When running multiple instances of Grafana, all alert rules are evaluated on all instances. You can think of the evaluation of alert rules as being duplicated by the number of running Grafana instances. This is how Grafana Alerting makes sure that as long as at least one Grafana instance is working, alert rules are still be evaluated and notifications for alerts are still sent.
You can find this duplication in state history and it is a good way to confirm if you are using high availability.
While the alert generator evaluates all alert rules on all instances, the alert receiver makes a best-effort attempt to avoid sending duplicate notifications. Alertmanager chooses availability over consistency, which may result in occasional duplicated or out-of-order notifications. It takes the opinion that duplicate or out-of-order notifications are better than no notifications.
The Alertmanager uses a gossip protocol to share information about notifications between Grafana instances. It also gossips silences, which means a silence created on one Grafana instance is replicated to all other Grafana instances. Both notifications and silences are persisted to the database periodically, and during graceful shut down.
If using a mix of `execute_alerts=false` and `execute_alerts=true` on the HA nodes, since the alert state is not shared amongst the Grafana instances, the instances with `execute_alerts=false` do not show any alert status.

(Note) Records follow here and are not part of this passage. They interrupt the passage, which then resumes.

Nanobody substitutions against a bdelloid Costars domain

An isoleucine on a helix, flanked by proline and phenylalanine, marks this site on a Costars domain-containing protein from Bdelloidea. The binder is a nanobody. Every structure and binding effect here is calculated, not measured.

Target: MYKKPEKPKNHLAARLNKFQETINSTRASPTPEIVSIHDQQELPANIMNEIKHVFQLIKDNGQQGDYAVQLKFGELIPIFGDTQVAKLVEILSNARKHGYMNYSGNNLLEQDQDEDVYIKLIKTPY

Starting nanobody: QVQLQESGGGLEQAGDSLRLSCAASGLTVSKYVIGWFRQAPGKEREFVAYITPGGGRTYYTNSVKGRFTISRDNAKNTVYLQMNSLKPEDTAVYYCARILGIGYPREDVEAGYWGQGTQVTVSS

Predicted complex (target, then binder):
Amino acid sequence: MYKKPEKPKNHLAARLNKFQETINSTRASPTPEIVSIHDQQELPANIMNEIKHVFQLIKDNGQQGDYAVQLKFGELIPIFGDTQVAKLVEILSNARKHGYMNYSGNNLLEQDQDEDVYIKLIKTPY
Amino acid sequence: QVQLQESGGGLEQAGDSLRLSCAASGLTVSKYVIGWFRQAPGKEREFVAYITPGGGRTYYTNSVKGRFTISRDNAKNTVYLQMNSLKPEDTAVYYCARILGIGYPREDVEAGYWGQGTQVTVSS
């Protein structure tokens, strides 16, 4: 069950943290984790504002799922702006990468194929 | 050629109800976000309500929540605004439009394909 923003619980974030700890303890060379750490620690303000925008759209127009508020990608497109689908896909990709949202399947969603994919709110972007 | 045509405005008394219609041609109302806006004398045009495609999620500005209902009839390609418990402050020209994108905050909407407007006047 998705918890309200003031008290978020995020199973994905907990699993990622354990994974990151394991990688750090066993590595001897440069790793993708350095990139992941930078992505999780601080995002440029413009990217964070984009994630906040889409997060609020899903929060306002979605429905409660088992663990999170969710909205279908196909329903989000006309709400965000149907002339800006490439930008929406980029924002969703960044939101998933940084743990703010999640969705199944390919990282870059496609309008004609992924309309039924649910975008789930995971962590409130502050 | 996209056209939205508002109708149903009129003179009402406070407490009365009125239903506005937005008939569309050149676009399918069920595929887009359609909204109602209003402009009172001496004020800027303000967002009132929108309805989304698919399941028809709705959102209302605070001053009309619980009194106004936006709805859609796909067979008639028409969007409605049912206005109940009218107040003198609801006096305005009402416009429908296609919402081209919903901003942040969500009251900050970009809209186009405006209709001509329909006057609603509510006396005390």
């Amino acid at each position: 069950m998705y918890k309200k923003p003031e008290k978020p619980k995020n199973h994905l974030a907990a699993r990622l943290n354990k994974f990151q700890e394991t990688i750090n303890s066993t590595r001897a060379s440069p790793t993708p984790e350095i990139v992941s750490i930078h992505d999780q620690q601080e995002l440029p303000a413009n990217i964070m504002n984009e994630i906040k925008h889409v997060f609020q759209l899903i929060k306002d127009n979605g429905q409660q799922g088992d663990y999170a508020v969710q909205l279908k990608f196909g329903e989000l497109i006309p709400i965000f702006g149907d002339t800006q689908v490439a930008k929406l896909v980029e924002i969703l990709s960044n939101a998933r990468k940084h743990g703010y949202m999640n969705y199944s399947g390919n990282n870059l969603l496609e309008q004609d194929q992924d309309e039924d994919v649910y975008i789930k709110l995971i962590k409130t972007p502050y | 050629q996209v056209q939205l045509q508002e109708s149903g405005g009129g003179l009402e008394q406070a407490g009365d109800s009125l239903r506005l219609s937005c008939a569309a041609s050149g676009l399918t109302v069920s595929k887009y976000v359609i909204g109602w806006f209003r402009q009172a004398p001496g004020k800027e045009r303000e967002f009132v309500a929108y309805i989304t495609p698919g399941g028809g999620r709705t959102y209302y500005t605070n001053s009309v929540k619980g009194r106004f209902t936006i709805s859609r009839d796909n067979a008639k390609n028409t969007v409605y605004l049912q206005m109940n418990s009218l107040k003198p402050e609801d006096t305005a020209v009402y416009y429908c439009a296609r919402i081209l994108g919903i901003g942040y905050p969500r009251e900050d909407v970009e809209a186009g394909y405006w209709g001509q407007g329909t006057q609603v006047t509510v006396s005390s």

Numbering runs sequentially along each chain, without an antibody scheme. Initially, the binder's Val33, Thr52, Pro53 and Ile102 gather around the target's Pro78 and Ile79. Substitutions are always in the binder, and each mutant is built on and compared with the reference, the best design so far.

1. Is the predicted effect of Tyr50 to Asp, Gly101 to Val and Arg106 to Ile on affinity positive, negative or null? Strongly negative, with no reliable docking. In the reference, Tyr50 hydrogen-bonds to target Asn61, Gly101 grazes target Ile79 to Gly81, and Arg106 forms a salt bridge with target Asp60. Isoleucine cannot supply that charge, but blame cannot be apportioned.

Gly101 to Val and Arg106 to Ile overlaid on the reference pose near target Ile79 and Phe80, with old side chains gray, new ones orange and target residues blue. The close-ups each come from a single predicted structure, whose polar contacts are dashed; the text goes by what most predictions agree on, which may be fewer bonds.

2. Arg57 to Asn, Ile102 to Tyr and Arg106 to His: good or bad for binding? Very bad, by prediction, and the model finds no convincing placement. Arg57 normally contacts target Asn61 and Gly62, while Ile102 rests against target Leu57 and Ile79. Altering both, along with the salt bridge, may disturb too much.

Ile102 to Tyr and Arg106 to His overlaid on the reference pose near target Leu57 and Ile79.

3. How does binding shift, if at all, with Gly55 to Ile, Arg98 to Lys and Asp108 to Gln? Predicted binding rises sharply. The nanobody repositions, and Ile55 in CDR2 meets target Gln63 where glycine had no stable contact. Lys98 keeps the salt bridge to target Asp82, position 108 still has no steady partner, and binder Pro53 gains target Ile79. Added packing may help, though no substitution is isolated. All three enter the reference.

This is because the HA settings (`ha_peers`, etc) only apply to the alert notification delivery (i.e. de-duplication of alert notifications, and silences, as mentioned above).
Since gossiping of notifications and silences uses both TCP and UDP port `9094`, ensure that each Grafana instance is able to accept incoming connections on these ports.

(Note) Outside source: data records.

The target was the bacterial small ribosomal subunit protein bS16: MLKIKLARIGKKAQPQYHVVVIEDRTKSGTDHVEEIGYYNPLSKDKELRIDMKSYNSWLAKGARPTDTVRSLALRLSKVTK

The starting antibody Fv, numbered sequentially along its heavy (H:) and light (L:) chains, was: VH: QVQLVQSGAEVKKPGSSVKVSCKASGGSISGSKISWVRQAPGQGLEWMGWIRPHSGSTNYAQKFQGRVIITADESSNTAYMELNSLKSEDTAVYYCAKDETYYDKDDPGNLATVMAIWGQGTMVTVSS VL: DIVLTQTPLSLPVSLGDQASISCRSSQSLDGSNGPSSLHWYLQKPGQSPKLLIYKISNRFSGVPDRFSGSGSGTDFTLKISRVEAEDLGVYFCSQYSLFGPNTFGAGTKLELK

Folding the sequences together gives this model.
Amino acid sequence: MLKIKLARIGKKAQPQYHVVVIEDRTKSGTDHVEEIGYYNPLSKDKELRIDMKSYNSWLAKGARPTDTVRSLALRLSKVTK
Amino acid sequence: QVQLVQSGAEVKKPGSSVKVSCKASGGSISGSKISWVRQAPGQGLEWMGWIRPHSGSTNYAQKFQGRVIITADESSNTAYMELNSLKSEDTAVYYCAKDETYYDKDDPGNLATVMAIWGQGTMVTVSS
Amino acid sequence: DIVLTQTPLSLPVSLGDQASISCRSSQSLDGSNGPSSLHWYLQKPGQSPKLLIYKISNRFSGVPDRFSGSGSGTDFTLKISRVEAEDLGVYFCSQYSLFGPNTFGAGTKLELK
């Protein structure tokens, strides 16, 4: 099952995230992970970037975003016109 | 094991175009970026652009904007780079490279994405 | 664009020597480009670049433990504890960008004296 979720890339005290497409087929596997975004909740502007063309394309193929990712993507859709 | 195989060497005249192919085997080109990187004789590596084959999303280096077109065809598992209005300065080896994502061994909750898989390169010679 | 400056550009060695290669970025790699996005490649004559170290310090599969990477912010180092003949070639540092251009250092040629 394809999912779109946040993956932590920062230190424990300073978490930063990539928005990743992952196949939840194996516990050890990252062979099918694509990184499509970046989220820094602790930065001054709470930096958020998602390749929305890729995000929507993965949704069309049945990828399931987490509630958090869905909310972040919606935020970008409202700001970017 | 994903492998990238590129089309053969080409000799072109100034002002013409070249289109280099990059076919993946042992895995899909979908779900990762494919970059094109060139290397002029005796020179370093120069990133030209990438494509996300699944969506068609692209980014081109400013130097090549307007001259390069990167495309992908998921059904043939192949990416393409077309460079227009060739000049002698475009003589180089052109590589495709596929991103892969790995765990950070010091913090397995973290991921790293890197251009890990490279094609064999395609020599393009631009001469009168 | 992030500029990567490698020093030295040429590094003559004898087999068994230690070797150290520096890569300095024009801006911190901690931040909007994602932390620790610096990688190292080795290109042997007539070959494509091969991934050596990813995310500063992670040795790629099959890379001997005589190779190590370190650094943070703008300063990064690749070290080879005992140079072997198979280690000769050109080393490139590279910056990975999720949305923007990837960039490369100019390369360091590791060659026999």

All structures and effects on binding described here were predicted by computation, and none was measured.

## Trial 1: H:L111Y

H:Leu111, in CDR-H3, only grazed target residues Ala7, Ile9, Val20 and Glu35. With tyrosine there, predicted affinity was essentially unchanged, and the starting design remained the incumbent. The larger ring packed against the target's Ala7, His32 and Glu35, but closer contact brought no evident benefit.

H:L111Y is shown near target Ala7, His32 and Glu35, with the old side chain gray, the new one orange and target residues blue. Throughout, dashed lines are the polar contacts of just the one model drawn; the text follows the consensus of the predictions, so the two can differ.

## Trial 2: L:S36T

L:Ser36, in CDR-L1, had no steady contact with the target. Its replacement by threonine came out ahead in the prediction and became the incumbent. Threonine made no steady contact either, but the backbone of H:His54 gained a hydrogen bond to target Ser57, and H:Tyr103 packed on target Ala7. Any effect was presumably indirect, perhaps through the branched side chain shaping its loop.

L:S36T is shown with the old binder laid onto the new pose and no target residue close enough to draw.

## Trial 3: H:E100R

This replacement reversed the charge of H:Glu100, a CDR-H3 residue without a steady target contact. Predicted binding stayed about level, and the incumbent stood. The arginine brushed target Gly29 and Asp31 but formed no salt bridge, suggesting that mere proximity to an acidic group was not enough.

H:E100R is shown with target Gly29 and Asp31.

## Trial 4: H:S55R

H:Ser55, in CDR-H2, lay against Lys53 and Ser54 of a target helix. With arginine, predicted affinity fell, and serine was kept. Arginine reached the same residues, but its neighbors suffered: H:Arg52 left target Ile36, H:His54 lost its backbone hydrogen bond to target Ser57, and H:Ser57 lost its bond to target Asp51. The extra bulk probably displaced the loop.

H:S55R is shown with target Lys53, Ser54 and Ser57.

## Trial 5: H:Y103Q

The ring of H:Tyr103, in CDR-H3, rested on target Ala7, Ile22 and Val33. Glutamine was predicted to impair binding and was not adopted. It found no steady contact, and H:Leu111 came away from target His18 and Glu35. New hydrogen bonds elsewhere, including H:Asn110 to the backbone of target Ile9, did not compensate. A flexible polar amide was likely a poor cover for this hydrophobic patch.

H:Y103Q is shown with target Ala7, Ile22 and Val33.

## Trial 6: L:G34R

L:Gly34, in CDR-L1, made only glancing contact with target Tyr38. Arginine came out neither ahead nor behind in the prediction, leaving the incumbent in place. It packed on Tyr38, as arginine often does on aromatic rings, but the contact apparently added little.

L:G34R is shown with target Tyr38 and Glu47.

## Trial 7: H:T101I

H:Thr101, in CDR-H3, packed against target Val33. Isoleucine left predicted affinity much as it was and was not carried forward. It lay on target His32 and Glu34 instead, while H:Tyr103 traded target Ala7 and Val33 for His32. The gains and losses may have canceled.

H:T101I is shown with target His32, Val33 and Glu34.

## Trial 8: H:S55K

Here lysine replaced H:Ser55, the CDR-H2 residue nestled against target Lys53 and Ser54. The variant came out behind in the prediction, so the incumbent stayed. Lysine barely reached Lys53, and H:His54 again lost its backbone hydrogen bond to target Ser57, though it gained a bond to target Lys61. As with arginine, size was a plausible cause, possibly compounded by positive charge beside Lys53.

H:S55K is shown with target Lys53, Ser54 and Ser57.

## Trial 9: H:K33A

**To enable high availability support:**
1. In your custom configuration file ($WORKING_DIR/conf/custom.ini), go to the `[unified_alerting]` section.

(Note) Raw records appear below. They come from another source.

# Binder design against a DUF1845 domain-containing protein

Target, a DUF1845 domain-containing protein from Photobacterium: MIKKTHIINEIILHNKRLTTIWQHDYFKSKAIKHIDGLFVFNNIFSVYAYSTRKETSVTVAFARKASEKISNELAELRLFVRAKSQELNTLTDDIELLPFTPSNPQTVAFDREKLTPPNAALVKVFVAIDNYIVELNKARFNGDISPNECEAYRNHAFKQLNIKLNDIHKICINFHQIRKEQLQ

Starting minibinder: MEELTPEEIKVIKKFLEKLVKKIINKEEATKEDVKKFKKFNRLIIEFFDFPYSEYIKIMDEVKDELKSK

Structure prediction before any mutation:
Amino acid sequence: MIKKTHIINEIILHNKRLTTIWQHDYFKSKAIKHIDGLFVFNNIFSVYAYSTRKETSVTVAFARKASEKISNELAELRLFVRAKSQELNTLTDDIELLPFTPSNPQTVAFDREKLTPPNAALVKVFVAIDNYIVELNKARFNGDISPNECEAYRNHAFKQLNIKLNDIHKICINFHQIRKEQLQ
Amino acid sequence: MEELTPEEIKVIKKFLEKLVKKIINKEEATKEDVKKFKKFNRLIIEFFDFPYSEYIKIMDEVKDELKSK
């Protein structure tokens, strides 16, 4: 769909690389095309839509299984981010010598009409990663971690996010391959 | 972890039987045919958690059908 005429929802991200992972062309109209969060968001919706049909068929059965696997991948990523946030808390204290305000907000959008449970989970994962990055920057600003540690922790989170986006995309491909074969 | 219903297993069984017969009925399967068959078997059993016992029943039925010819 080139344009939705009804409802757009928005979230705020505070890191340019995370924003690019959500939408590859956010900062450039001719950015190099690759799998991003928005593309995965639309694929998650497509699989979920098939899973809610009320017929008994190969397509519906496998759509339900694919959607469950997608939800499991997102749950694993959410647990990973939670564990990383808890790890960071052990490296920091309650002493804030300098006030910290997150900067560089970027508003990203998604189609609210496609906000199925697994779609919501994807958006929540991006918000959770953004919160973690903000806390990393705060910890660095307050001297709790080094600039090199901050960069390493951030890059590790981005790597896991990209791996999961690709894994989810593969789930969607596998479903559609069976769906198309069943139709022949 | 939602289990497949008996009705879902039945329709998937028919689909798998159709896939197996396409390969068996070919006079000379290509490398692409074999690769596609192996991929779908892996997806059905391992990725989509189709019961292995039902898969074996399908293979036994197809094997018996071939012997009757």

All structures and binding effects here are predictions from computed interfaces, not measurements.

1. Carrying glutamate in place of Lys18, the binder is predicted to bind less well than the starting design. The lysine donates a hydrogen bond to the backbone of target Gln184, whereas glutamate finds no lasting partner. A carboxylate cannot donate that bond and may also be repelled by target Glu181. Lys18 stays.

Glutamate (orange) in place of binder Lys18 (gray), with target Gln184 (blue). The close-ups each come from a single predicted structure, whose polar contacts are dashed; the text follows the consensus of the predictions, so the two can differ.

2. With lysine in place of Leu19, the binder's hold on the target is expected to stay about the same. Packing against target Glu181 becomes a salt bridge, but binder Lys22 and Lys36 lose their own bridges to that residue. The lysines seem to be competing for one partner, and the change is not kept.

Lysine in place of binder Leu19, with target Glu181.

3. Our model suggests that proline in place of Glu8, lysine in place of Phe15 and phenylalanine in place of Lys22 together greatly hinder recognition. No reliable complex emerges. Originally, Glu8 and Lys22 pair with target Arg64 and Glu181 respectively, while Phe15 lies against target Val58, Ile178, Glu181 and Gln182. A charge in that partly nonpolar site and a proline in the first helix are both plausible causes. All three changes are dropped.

1. Set `[ha_peers]` to the number of hosts for each Grafana instance in the cluster (using a format of host:port), for example, `ha_peers=10.0.0.5:9094,10.0.0.6:9094,10.0.0.7:9094`.
1. Set `[ha_listen_address]` to the instance IP address using a format of `host:port` (or the [Pod's](https://kubernetes.io/docs/concepts/workloads/pods/) IP in the case of using Kubernetes).
1. Set `[ha_peer_timeout]` in the `[unified_alerting]` section of the custom.ini to specify the time to wait for an instance to send a notification via the Alertmanager. The default value is 15s, but it may increase if Grafana servers are located in different geographic regions or if the network latency between them is high.
1. Optional: Set the username and password if authentication is enabled on the Redis server using `ha_redis_username` and `ha_redis_password`.
1. Optional: Set `ha_redis_prefix` to something unique if you plan to share the Redis server with multiple Grafana instances.
1. Optional: Set `ha_redis_tls_enabled` to `true` and configure the corresponding `ha_redis_tls_*` fields to secure communications between Grafana and Redis with Transport Layer Security (TLS).